5. Be absent or too busy
Whenever the ABS’s contractor calls or arrives, some people make themselves absent or say that they’re too busy, and avoid appointments. This requires great persistence, because collectors and their supervisors are paid to chase, chase, and chase again. Eventually they may run out of time, although they have the option to argue to the magistrate that your continual busyness constitutes a refusal to answer.
6. Ask lots of questions.
These may be about, for example, the process, the questions, the privacy protections, or the security of the data. This may be accompanied by saying or implying that you may be prepared to provide the data once you have satisfactory answers. Based on experience, the ABS is likely to reply slowly, and with pre-written, carefully-composed and vague text that does not answer your questions. It’s commonly necessary to ask the questions again, and address letters further up the organisation. It’s necessary to sustain your patience over many months until one side or the other gives up.
7. Provide made-up answers to the particular questions that are of greatest concern to you.
This is not appropriate for people who do not like to be forced to lie in order to protect their privacy. Moreover, if the intention is to avoid prosecution, the lies need to be subtle enough that the ABS believes them, or considers them too difficult to prove to be lies. On the other hand, because ABS is handling 5-10 million forms, it may be impractical for them to check even for silly answers, let alone for plausible but incorrect answers.
8. Refuse to provide answers to the particular questions that are of greatest concern to you.
It is likely that this will not be possible with the online form, so it would be necessary to demand a paper one. This approach appears less likely to lead to prosecution, and it seems likely that the magistrate would be both less likely to convict, and less likely to levy a significant fine.

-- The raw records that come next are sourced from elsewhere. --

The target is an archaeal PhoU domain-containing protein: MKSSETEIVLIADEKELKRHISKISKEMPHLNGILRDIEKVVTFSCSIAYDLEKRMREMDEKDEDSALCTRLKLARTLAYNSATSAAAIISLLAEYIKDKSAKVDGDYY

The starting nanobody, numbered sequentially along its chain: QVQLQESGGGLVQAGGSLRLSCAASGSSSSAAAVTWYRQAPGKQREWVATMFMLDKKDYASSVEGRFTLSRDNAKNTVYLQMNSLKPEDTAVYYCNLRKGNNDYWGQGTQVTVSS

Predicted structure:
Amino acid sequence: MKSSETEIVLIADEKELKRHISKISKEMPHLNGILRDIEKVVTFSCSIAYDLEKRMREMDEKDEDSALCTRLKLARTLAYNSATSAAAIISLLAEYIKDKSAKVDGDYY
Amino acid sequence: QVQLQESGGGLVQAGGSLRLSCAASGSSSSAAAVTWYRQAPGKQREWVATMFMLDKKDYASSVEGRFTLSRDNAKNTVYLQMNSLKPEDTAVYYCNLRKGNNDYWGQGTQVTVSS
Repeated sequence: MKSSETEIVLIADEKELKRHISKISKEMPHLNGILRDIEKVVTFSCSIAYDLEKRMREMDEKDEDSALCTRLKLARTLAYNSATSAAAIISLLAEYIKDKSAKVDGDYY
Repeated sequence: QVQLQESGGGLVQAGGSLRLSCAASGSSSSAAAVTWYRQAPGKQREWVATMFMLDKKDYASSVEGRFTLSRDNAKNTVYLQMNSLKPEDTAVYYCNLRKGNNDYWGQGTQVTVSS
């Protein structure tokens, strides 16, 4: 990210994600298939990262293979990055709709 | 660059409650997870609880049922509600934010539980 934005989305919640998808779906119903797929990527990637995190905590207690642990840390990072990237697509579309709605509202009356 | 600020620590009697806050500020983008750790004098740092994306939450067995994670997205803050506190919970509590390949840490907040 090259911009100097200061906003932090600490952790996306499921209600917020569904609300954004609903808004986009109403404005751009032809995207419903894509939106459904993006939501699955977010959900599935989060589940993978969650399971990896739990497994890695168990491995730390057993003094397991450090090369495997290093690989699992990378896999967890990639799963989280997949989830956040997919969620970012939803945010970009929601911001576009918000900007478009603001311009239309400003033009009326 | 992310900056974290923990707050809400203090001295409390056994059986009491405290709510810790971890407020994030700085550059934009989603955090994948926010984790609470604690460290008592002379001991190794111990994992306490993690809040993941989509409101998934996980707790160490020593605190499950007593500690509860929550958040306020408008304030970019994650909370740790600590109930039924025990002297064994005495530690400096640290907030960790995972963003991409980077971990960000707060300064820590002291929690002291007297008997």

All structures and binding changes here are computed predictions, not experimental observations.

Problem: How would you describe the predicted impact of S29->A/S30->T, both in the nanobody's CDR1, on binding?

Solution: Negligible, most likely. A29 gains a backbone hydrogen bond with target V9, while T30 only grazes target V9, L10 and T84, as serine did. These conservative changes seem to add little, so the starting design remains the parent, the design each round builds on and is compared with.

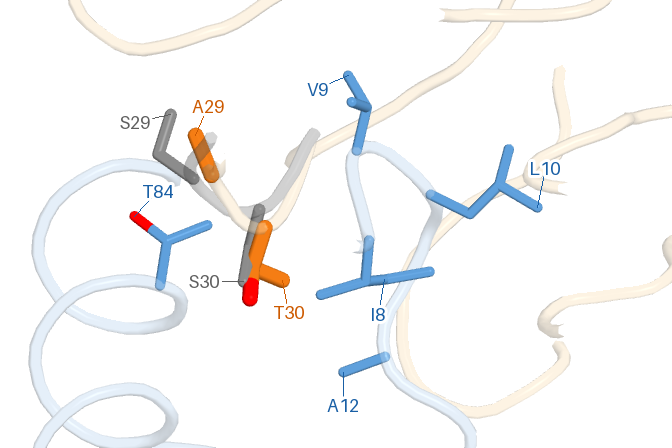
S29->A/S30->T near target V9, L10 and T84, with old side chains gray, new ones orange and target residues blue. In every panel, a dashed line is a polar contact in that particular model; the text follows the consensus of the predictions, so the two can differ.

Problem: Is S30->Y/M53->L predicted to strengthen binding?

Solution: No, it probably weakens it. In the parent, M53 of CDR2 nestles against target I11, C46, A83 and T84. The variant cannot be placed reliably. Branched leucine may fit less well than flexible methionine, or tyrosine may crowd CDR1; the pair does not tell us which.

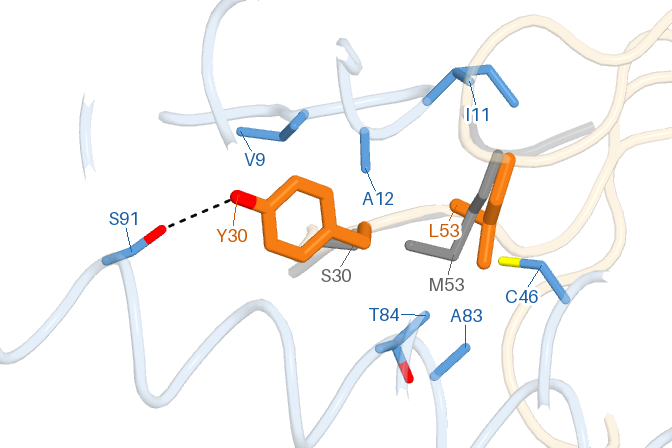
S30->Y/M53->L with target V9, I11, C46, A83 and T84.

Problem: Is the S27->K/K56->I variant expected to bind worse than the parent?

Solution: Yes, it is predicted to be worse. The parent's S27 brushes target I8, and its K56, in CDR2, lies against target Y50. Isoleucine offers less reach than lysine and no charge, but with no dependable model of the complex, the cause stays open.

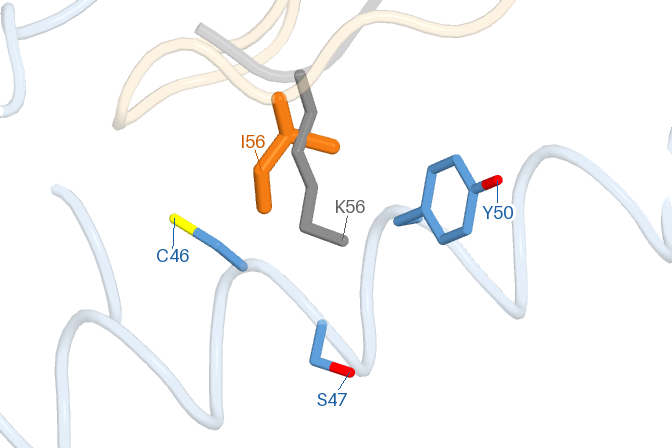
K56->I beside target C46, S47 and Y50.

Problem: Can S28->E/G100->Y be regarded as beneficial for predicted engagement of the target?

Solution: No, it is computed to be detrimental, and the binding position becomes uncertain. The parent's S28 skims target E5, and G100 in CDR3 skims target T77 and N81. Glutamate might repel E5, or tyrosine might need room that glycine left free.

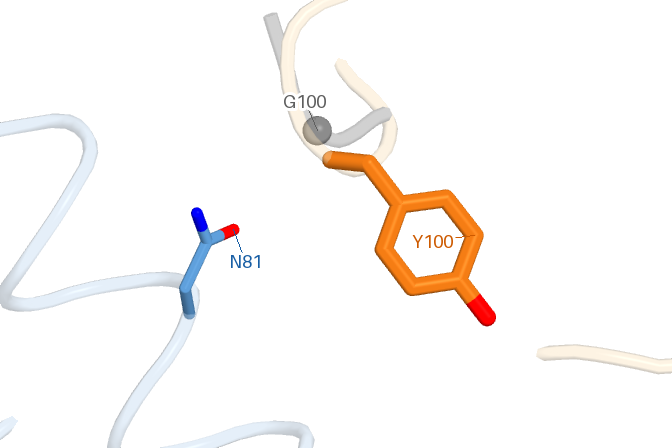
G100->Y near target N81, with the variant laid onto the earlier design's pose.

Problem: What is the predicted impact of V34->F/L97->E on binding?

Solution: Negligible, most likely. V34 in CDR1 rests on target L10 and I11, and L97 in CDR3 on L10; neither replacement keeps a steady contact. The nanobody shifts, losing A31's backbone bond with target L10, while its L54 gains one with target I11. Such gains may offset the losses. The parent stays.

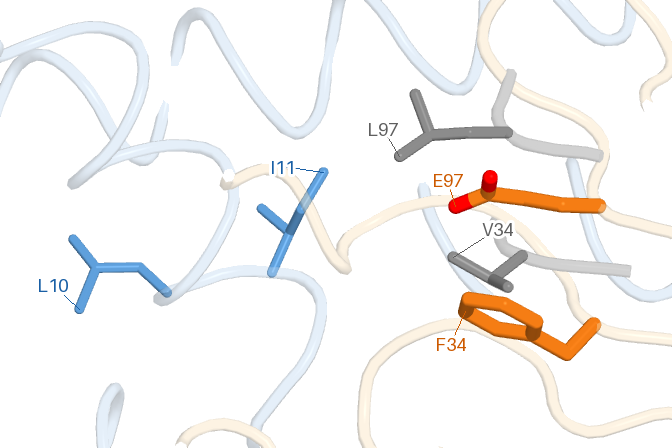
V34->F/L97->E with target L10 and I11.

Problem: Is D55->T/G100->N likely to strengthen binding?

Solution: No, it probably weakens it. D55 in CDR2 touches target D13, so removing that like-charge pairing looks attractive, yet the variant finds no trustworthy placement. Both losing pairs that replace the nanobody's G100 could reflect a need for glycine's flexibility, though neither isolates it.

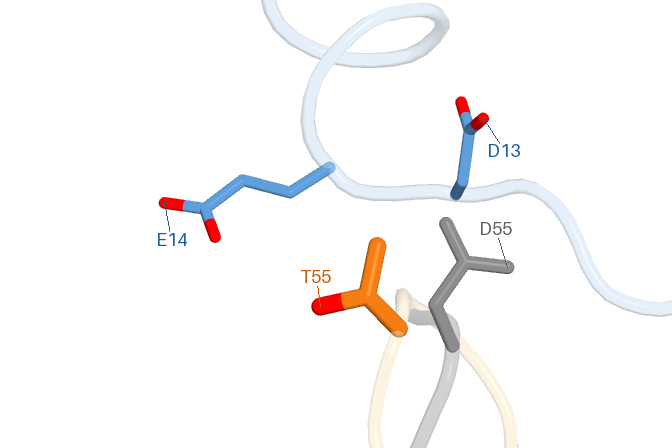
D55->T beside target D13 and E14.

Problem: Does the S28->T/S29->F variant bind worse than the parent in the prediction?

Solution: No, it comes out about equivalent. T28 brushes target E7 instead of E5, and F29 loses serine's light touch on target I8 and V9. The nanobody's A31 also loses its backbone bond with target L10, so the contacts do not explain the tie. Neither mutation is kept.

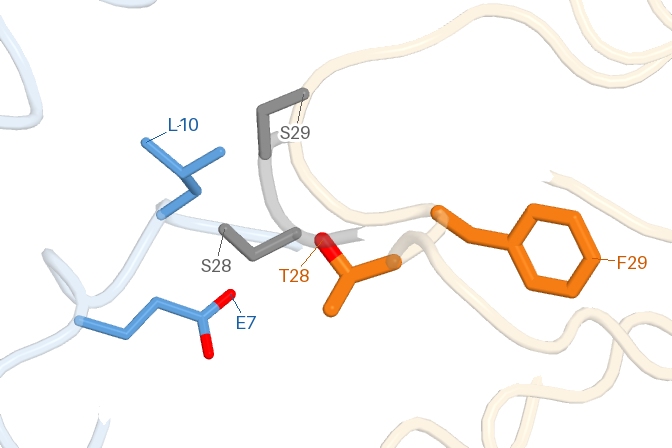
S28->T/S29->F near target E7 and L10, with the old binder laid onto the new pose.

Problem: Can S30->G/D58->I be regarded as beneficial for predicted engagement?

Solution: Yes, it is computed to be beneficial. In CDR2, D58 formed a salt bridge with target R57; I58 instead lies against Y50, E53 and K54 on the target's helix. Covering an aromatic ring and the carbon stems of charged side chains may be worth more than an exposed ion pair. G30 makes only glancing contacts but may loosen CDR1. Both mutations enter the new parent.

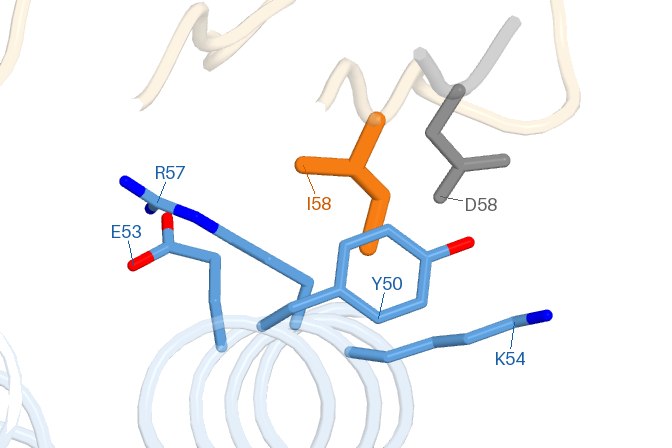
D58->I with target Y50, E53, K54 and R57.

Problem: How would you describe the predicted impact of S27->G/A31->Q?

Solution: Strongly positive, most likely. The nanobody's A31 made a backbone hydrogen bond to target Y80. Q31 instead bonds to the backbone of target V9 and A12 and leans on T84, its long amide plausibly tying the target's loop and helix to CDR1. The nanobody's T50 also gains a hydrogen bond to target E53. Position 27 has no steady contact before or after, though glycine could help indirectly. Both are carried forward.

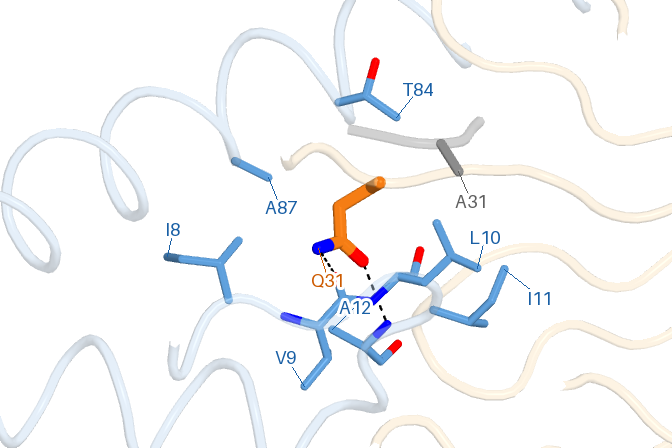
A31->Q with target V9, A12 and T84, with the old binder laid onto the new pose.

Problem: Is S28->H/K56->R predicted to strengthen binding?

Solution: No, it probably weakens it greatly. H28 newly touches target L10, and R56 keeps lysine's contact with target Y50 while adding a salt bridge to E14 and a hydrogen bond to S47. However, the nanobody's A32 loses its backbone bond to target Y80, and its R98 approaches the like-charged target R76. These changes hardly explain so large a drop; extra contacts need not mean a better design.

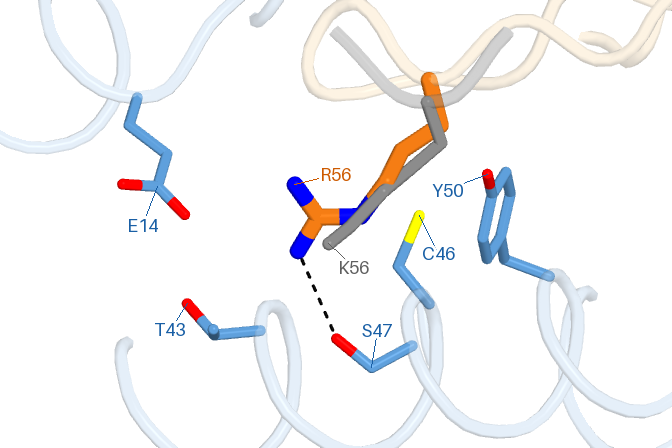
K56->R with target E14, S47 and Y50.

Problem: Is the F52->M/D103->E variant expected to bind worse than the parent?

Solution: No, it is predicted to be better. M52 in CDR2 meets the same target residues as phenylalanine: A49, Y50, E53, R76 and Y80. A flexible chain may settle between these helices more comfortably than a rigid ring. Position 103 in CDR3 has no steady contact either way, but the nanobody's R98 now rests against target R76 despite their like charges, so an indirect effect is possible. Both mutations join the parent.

9. Refuse to fill in the form.
The ABS has the power to prosecute under Census and Statistics Act ss. 14-15, and to seek fines that the magistrate could choose to apply once, or for every day that the data is not provided. Some prosecutions do take place. In practice, only a very small proportion of the people who have failed to provide the data have ever been charged, and no report has been seen of any large fine being imposed.